_Records from a data collection_.
BEGIN

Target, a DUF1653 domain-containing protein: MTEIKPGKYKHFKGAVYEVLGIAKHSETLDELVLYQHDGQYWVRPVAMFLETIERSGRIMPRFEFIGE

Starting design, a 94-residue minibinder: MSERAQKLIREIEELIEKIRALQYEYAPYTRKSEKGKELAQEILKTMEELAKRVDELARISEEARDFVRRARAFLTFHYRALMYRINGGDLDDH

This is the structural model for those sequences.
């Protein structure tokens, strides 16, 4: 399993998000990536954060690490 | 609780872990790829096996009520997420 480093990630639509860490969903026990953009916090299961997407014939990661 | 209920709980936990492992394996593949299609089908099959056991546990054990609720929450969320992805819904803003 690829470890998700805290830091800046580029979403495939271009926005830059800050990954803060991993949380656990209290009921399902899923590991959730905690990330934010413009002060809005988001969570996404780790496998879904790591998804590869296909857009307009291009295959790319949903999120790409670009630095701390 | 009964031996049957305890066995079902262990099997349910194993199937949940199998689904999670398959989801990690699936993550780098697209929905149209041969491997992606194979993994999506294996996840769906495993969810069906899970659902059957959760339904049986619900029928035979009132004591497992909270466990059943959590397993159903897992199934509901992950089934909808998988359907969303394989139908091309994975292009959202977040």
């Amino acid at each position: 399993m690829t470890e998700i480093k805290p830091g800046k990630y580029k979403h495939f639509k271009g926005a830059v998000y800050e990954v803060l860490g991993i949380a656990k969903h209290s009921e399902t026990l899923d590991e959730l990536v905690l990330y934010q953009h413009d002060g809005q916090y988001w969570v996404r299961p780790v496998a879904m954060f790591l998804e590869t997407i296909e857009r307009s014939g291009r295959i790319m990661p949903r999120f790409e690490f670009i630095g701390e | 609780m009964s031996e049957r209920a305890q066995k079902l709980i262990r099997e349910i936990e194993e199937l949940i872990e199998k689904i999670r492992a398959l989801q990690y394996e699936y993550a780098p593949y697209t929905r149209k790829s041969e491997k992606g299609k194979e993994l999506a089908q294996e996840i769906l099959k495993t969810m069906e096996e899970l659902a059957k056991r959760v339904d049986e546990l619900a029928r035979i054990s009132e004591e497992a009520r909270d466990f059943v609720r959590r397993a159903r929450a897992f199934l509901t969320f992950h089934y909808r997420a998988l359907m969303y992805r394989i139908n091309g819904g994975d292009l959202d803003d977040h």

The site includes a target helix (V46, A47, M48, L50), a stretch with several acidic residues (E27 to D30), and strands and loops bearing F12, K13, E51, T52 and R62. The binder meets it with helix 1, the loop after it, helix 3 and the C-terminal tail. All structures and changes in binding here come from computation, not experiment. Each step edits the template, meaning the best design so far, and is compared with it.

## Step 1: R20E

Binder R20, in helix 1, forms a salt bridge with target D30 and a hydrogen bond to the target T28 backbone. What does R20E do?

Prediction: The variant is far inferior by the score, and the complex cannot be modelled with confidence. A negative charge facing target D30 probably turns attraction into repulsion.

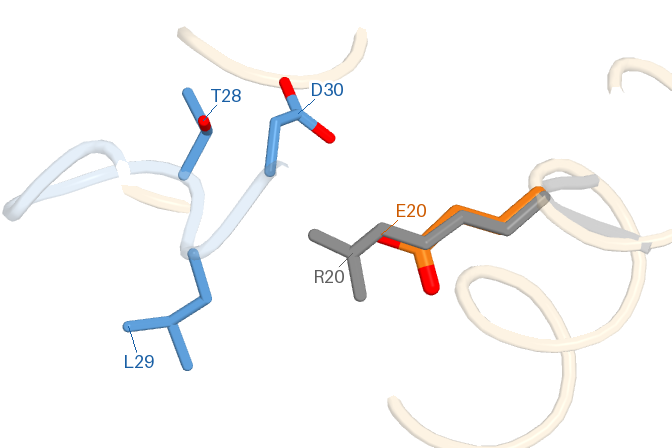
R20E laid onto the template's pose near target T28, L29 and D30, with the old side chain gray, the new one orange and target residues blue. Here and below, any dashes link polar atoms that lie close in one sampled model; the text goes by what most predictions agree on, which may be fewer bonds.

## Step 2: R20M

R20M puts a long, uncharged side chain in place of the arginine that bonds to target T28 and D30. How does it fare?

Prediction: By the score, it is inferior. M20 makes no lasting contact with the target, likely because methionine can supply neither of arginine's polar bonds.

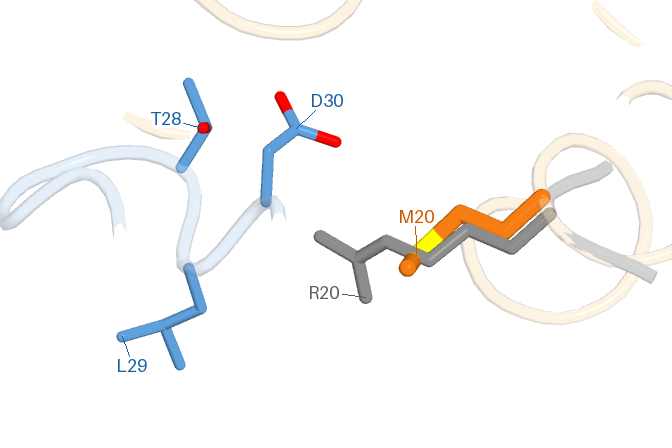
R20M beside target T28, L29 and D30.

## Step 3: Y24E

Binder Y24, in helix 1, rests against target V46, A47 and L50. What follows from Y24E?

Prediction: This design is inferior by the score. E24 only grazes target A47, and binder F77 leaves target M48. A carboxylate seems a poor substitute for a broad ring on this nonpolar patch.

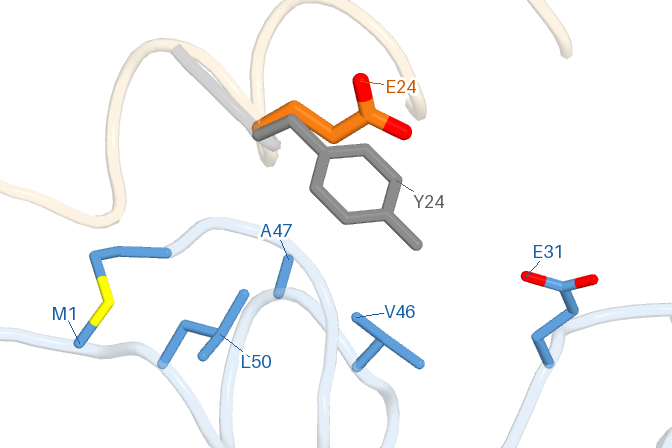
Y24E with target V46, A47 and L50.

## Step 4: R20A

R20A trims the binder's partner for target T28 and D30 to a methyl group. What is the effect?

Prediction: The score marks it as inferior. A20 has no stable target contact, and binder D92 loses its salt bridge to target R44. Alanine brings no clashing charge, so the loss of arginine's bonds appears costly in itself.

END

_Your assignment_. From the records above, copy each line where the word "contact" can be found.

_Answer_.
Prediction: By the score, it is inferior. M20 makes no lasting contact with the target, likely because methionine can supply neither of arginine's polar bonds.
Prediction: The score marks it as inferior. A20 has no stable target contact, and binder D92 loses its salt bridge to target R44. Alanine brings no clashing charge, so the loss of arginine's bonds appears costly in itself.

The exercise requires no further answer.